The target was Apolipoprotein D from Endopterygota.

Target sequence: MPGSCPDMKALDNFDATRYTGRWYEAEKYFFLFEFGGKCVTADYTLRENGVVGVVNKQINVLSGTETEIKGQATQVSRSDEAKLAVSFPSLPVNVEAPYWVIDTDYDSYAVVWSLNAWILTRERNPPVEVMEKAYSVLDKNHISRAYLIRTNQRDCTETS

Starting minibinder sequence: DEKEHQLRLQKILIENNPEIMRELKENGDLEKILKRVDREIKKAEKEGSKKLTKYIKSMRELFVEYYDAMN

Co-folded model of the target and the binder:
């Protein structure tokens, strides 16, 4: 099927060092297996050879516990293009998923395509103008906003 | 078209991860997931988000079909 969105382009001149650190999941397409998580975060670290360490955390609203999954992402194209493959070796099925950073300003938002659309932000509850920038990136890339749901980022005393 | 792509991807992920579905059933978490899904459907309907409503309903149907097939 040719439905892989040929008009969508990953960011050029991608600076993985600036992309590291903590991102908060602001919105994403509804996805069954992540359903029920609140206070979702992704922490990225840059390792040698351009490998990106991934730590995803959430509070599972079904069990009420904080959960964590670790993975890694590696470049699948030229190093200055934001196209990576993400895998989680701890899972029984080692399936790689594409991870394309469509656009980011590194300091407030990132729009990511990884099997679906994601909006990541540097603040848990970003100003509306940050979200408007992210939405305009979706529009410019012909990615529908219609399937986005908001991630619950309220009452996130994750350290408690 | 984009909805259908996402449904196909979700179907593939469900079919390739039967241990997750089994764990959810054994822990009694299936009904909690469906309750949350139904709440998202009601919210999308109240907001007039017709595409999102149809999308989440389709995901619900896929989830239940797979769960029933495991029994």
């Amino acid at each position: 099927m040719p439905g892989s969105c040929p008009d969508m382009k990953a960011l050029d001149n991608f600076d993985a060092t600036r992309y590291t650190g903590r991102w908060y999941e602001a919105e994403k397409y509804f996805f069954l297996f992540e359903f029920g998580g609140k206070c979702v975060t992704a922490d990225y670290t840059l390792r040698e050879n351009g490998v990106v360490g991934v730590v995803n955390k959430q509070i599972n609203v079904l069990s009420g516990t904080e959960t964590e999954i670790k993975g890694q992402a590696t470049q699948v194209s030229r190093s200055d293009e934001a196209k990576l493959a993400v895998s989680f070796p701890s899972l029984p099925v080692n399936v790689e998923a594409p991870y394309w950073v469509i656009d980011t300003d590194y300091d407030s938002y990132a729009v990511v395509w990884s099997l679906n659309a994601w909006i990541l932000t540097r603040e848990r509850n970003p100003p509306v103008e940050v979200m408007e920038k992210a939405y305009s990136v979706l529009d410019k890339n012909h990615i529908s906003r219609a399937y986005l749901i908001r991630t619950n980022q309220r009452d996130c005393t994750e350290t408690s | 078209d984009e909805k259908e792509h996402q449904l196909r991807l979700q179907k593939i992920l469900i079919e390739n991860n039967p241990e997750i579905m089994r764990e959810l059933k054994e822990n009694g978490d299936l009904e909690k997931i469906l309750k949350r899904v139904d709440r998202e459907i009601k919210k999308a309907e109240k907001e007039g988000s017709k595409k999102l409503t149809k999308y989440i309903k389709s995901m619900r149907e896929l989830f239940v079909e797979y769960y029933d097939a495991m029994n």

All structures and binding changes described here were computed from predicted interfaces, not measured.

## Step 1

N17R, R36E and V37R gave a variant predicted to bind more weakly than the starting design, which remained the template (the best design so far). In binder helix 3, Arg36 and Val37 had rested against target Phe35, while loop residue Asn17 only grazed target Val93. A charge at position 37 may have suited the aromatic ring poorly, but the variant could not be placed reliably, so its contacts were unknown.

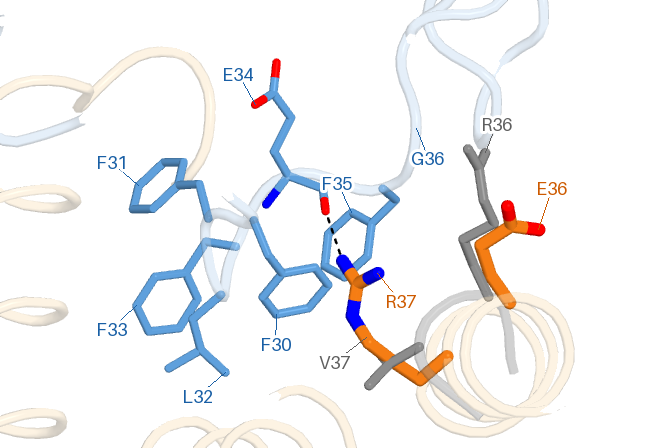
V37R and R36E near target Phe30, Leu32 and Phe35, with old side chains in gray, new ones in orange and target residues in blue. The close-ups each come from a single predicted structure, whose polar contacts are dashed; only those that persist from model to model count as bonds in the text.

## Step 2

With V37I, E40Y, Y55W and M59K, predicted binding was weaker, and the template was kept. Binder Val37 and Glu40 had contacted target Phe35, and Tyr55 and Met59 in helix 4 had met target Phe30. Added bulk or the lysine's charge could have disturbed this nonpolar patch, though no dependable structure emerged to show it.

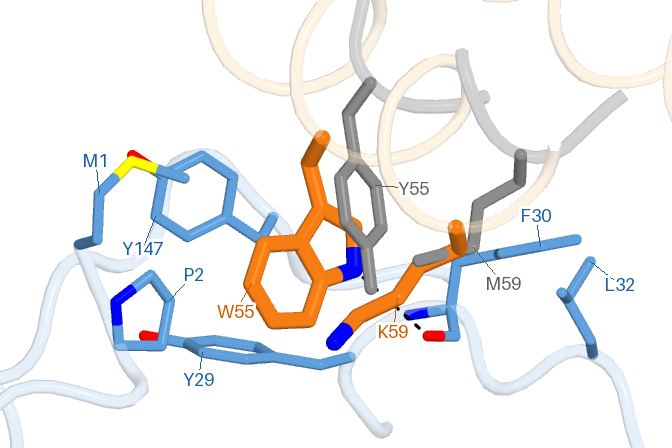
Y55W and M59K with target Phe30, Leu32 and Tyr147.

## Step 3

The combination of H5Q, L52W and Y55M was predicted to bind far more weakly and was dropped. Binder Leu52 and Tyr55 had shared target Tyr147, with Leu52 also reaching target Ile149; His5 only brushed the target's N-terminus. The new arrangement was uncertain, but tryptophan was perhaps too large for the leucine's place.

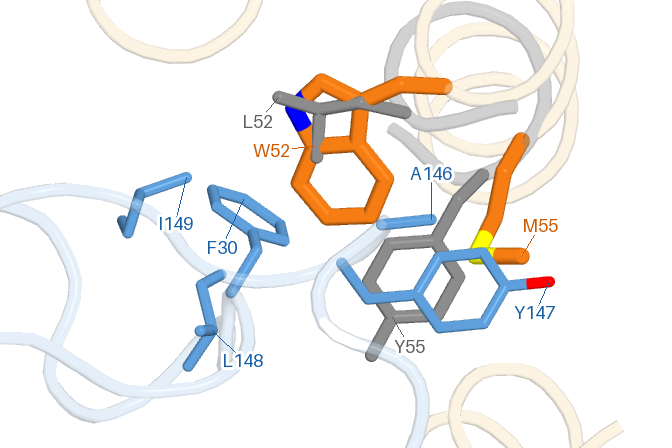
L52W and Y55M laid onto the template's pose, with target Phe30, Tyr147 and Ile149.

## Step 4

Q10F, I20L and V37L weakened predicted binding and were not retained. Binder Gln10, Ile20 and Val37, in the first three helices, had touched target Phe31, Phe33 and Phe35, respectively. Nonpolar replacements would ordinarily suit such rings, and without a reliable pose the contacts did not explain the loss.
────────────────────────────────────────
** BRIEF **
Give back each entry verbatim but drop its pictures.

** RESULT OF THE TASK **
The target was Apolipoprotein D from Endopterygota.

Target sequence: MPGSCPDMKALDNFDATRYTGRWYEAEKYFFLFEFGGKCVTADYTLRENGVVGVVNKQINVLSGTETEIKGQATQVSRSDEAKLAVSFPSLPVNVEAPYWVIDTDYDSYAVVWSLNAWILTRERNPPVEVMEKAYSVLDKNHISRAYLIRTNQRDCTETS

Starting minibinder sequence: DEKEHQLRLQKILIENNPEIMRELKENGDLEKILKRVDREIKKAEKEGSKKLTKYIKSMRELFVEYYDAMN

Co-folded model of the target and the binder:
């Protein structure tokens, strides 16, 4: 099927060092297996050879516990293009998923395509103008906003 | 078209991860997931988000079909 969105382009001149650190999941397409998580975060670290360490955390609203999954992402194209493959070796099925950073300003938002659309932000509850920038990136890339749901980022005393 | 792509991807992920579905059933978490899904459907309907409503309903149907097939 040719439905892989040929008009969508990953960011050029991608600076993985600036992309590291903590991102908060602001919105994403509804996805069954992540359903029920609140206070979702992704922490990225840059390792040698351009490998990106991934730590995803959430509070599972079904069990009420904080959960964590670790993975890694590696470049699948030229190093200055934001196209990576993400895998989680701890899972029984080692399936790689594409991870394309469509656009980011590194300091407030990132729009990511990884099997679906994601909006990541540097603040848990970003100003509306940050979200408007992210939405305009979706529009410019012909990615529908219609399937986005908001991630619950309220009452996130994750350290408690 | 984009909805259908996402449904196909979700179907593939469900079919390739039967241990997750089994764990959810054994822990009694299936009904909690469906309750949350139904709440998202009601919210999308109240907001007039017709595409999102149809999308989440389709995901619900896929989830239940797979769960029933495991029994």
């Amino acid at each position: 099927m040719p439905g892989s969105c040929p008009d969508m382009k990953a960011l050029d001149n991608f600076d993985a060092t600036r992309y590291t650190g903590r991102w908060y999941e602001a919105e994403k397409y509804f996805f069954l297996f992540e359903f029920g998580g609140k206070c979702v975060t992704a922490d990225y670290t840059l390792r040698e050879n351009g490998v990106v360490g991934v730590v995803n955390k959430q509070i599972n609203v079904l069990s009420g516990t904080e959960t964590e999954i670790k993975g890694q992402a590696t470049q699948v194209s030229r190093s200055d293009e934001a196209k990576l493959a993400v895998s989680f070796p701890s899972l029984p099925v080692n399936v790689e998923a594409p991870y394309w950073v469509i656009d980011t300003d590194y300091d407030s938002y990132a729009v990511v395509w990884s099997l679906n659309a994601w909006i990541l932000t540097r603040e848990r509850n970003p100003p509306v103008e940050v979200m408007e920038k992210a939405y305009s990136v979706l529009d410019k890339n012909h990615i529908s906003r219609a399937y986005l749901i908001r991630t619950n980022q309220r009452d996130c005393t994750e350290t408690s | 078209d984009e909805k259908e792509h996402q449904l196909r991807l979700q179907k593939i992920l469900i079919e390739n991860n039967p241990e997750i579905m089994r764990e959810l059933k054994e822990n009694g978490d299936l009904e909690k997931i469906l309750k949350r899904v139904d709440r998202e459907i009601k919210k999308a309907e109240k907001e007039g988000s017709k595409k999102l409503t149809k999308y989440i309903k389709s995901m619900r149907e896929l989830f239940v079909e797979y769960y029933d097939a495991m029994n």

All structures and binding changes described here were computed from predicted interfaces, not measured.

## Step 1

N17R, R36E and V37R gave a variant predicted to bind more weakly than the starting design, which remained the template (the best design so far). In binder helix 3, Arg36 and Val37 had rested against target Phe35, while loop residue Asn17 only grazed target Val93. A charge at position 37 may have suited the aromatic ring poorly, but the variant could not be placed reliably, so its contacts were unknown.

V37R and R36E near target Phe30, Leu32 and Phe35, with old side chains in gray, new ones in orange and target residues in blue. The close-ups each come from a single predicted structure, whose polar contacts are dashed; only those that persist from model to model count as bonds in the text.

## Step 2

With V37I, E40Y, Y55W and M59K, predicted binding was weaker, and the template was kept. Binder Val37 and Glu40 had contacted target Phe35, and Tyr55 and Met59 in helix 4 had met target Phe30. Added bulk or the lysine's charge could have disturbed this nonpolar patch, though no dependable structure emerged to show it.

Y55W and M59K with target Phe30, Leu32 and Tyr147.

## Step 3

The combination of H5Q, L52W and Y55M was predicted to bind far more weakly and was dropped. Binder Leu52 and Tyr55 had shared target Tyr147, with Leu52 also reaching target Ile149; His5 only brushed the target's N-terminus. The new arrangement was uncertain, but tryptophan was perhaps too large for the leucine's place.

L52W and Y55M laid onto the template's pose, with target Phe30, Tyr147 and Ile149.

## Step 4

Q10F, I20L and V37L weakened predicted binding and were not retained. Binder Gln10, Ile20 and Val37, in the first three helices, had touched target Phe31, Phe33 and Phe35, respectively. Nonpolar replacements would ordinarily suit such rings, and without a reliable pose the contacts did not explain the loss.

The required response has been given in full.